#### WORK REQUIRED
Each line in the entries below that contains the word "does" counts once. Report how many there are and nothing more.

[Records from a collection]
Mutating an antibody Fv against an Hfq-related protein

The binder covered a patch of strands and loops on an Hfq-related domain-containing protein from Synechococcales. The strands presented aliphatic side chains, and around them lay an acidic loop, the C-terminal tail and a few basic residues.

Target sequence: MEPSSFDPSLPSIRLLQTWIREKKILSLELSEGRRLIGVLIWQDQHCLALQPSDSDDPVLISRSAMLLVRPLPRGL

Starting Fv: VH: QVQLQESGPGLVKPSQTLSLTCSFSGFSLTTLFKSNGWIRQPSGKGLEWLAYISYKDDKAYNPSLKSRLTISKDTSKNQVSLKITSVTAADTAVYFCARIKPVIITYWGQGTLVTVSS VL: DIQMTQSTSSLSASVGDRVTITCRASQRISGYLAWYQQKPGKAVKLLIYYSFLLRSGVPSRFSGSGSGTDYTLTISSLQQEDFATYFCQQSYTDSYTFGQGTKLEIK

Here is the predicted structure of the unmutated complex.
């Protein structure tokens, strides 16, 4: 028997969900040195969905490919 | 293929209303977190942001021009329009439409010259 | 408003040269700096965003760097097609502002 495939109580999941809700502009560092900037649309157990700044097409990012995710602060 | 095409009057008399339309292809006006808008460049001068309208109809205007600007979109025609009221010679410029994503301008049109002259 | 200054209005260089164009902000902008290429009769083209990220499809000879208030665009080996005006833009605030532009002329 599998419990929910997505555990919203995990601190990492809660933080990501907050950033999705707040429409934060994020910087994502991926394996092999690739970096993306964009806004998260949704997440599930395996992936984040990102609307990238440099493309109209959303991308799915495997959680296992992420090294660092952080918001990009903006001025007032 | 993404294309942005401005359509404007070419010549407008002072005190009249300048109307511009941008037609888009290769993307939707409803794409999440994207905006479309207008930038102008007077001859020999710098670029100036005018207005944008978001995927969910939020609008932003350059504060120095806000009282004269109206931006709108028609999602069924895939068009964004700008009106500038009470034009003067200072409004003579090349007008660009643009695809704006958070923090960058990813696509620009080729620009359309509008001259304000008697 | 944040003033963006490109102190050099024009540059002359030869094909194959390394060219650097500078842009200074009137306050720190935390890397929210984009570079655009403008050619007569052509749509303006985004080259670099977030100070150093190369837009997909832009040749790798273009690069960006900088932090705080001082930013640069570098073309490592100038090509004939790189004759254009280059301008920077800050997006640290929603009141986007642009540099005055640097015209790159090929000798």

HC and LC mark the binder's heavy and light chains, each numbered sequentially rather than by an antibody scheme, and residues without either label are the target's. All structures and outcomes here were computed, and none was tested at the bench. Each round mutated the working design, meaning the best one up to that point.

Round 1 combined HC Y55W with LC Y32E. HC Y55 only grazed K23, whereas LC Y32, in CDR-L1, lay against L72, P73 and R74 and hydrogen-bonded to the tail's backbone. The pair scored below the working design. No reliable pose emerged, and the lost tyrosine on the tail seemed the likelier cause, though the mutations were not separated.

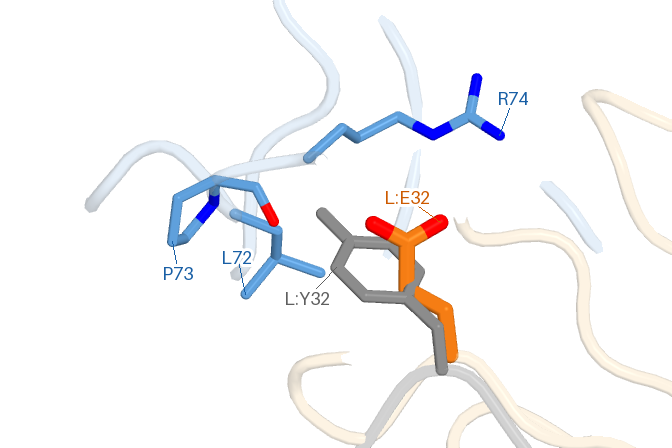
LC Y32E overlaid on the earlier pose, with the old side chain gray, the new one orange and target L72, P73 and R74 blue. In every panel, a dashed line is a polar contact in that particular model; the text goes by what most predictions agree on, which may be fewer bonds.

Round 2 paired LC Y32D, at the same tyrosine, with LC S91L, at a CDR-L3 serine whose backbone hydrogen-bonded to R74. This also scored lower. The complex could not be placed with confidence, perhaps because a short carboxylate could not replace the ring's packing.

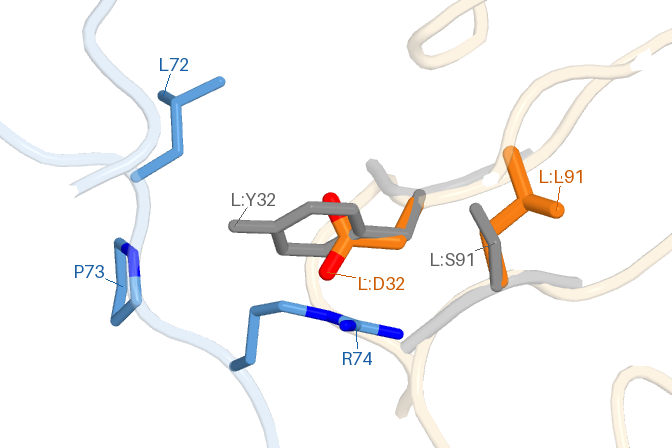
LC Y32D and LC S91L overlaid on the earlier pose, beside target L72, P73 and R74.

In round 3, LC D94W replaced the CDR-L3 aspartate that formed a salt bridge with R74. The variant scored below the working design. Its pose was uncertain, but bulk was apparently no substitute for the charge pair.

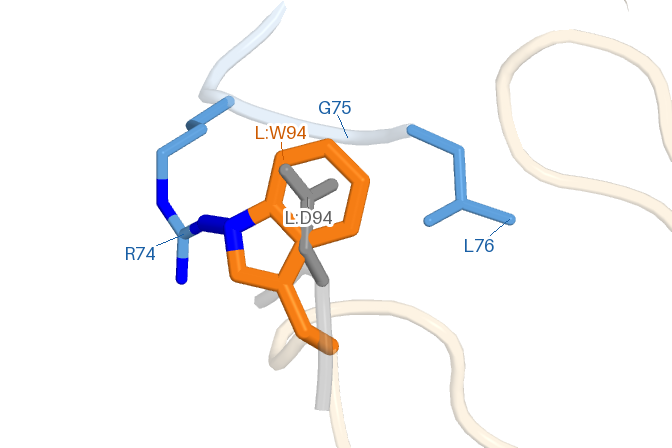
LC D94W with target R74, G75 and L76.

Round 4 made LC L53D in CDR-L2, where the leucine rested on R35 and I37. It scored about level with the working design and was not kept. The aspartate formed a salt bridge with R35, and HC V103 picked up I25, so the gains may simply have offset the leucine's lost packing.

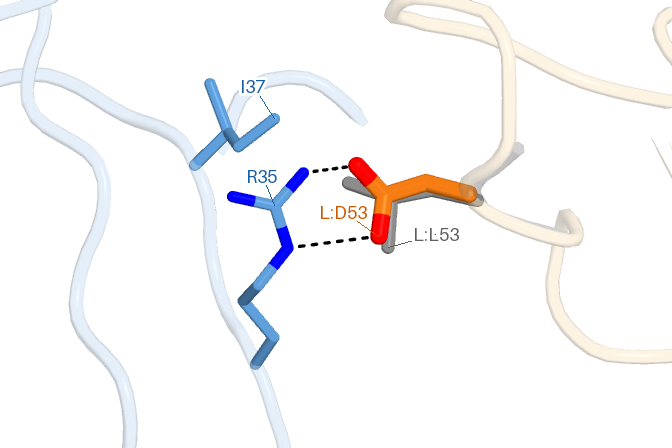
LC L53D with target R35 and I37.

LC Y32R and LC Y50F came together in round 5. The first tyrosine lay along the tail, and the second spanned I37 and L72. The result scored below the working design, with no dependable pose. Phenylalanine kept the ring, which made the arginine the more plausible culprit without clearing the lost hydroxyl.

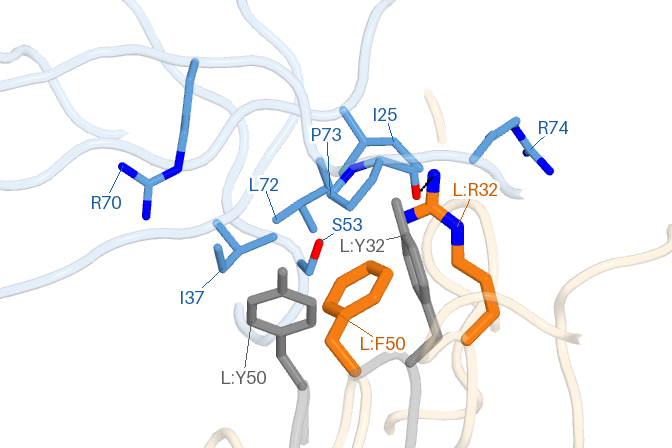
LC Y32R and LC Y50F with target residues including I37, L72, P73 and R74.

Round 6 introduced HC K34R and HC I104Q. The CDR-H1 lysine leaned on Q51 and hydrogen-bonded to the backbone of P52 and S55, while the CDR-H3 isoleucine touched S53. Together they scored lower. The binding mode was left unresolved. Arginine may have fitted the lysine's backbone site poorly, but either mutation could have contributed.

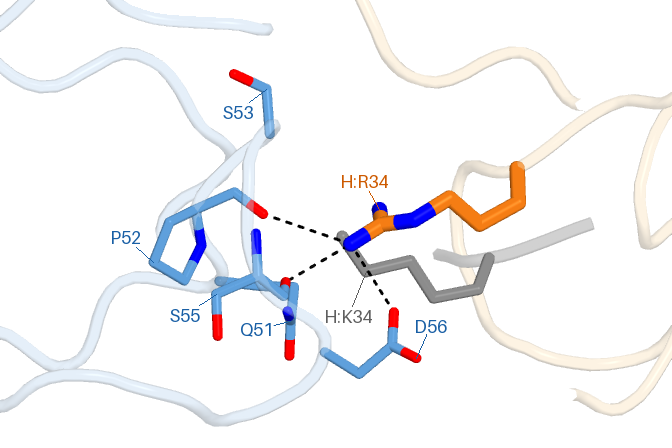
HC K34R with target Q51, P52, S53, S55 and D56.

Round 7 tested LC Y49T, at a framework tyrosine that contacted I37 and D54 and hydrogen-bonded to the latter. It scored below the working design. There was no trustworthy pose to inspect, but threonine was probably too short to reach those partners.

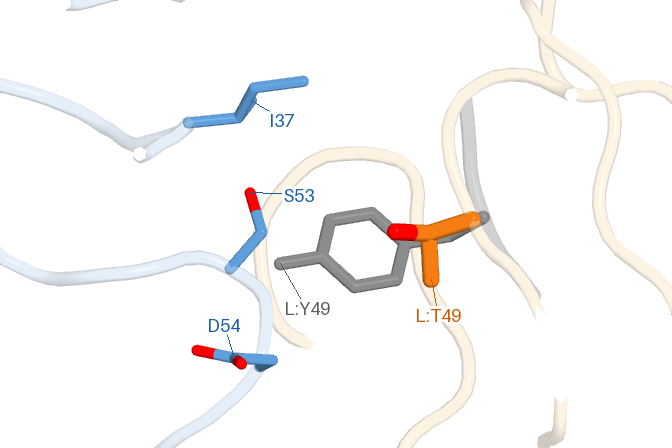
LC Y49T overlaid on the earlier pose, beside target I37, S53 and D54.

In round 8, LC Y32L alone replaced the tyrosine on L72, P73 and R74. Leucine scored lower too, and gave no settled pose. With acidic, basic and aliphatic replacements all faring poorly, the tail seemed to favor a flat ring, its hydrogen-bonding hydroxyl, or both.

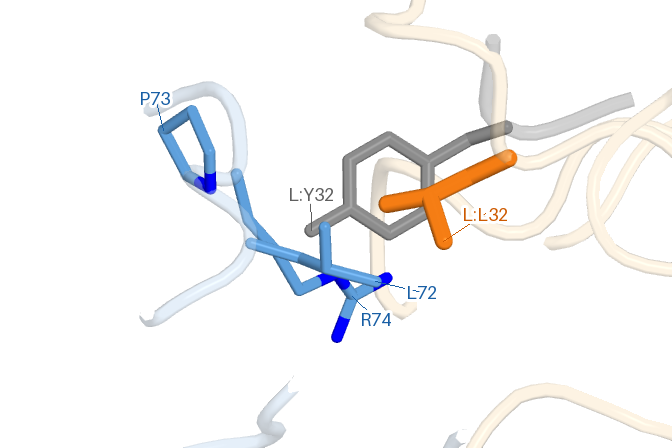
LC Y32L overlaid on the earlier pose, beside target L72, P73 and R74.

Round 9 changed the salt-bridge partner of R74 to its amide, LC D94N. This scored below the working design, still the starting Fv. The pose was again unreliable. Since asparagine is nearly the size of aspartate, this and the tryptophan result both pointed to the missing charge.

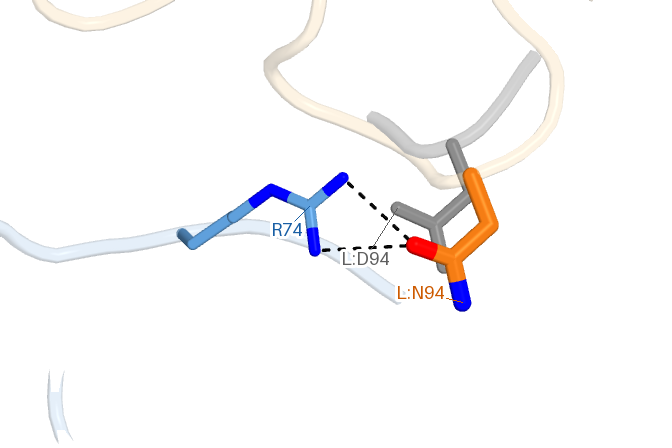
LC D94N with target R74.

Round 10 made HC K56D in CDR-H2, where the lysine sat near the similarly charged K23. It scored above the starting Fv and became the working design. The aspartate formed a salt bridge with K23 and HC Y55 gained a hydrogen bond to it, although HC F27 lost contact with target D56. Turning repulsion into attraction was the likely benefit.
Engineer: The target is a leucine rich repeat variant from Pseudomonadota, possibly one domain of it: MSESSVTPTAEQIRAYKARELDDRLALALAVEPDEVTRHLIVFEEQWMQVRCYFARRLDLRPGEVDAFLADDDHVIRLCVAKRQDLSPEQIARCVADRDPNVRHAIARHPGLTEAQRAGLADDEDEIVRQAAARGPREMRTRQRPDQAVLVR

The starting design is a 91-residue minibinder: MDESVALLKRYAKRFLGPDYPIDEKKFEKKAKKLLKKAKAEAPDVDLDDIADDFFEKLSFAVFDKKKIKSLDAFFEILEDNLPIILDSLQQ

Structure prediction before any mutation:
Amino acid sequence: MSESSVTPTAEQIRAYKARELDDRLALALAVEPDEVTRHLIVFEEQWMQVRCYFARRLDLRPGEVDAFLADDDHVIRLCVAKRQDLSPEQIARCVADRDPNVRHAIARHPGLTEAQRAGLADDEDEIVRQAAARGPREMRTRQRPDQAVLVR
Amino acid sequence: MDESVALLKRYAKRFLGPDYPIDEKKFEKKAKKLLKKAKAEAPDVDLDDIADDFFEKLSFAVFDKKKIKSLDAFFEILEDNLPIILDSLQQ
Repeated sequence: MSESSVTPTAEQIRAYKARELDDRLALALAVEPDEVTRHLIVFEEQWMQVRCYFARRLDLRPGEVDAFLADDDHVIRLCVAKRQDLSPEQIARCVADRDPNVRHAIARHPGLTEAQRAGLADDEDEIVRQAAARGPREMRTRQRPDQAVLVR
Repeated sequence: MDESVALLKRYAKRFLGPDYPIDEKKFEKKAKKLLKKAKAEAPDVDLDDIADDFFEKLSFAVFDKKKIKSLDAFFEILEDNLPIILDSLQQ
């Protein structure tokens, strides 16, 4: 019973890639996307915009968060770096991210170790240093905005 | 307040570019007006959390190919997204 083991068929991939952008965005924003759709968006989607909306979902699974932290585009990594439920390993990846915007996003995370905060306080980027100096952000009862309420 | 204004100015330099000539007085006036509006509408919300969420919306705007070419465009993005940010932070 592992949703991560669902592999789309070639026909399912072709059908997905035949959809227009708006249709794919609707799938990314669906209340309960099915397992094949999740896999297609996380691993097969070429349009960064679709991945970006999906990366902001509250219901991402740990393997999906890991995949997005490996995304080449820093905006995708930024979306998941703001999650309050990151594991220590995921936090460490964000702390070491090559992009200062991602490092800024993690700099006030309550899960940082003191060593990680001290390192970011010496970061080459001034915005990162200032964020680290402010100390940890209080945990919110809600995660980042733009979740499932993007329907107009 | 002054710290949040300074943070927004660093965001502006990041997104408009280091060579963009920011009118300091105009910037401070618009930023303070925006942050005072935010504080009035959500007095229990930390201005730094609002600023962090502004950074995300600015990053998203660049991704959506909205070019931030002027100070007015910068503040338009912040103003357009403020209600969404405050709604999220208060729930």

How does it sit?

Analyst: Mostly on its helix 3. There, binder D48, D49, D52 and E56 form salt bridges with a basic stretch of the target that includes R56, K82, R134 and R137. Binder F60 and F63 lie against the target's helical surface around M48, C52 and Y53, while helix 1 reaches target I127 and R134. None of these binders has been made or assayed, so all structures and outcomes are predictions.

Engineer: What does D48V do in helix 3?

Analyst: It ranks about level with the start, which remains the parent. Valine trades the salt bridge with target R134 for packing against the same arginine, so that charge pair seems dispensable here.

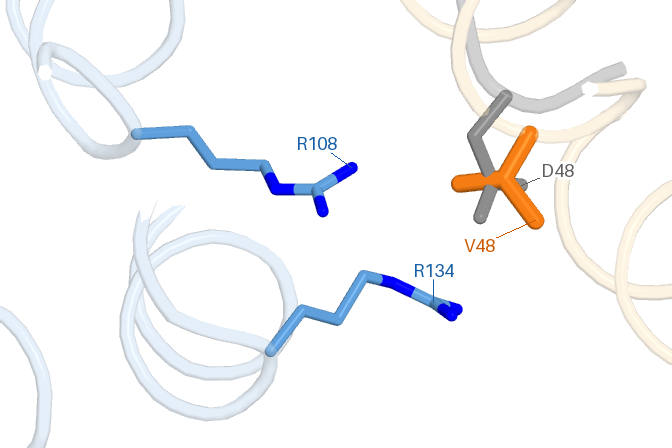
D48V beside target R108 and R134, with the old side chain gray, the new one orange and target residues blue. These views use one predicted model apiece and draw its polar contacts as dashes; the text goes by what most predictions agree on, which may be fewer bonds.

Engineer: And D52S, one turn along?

#### THE COMPLETED TASK
2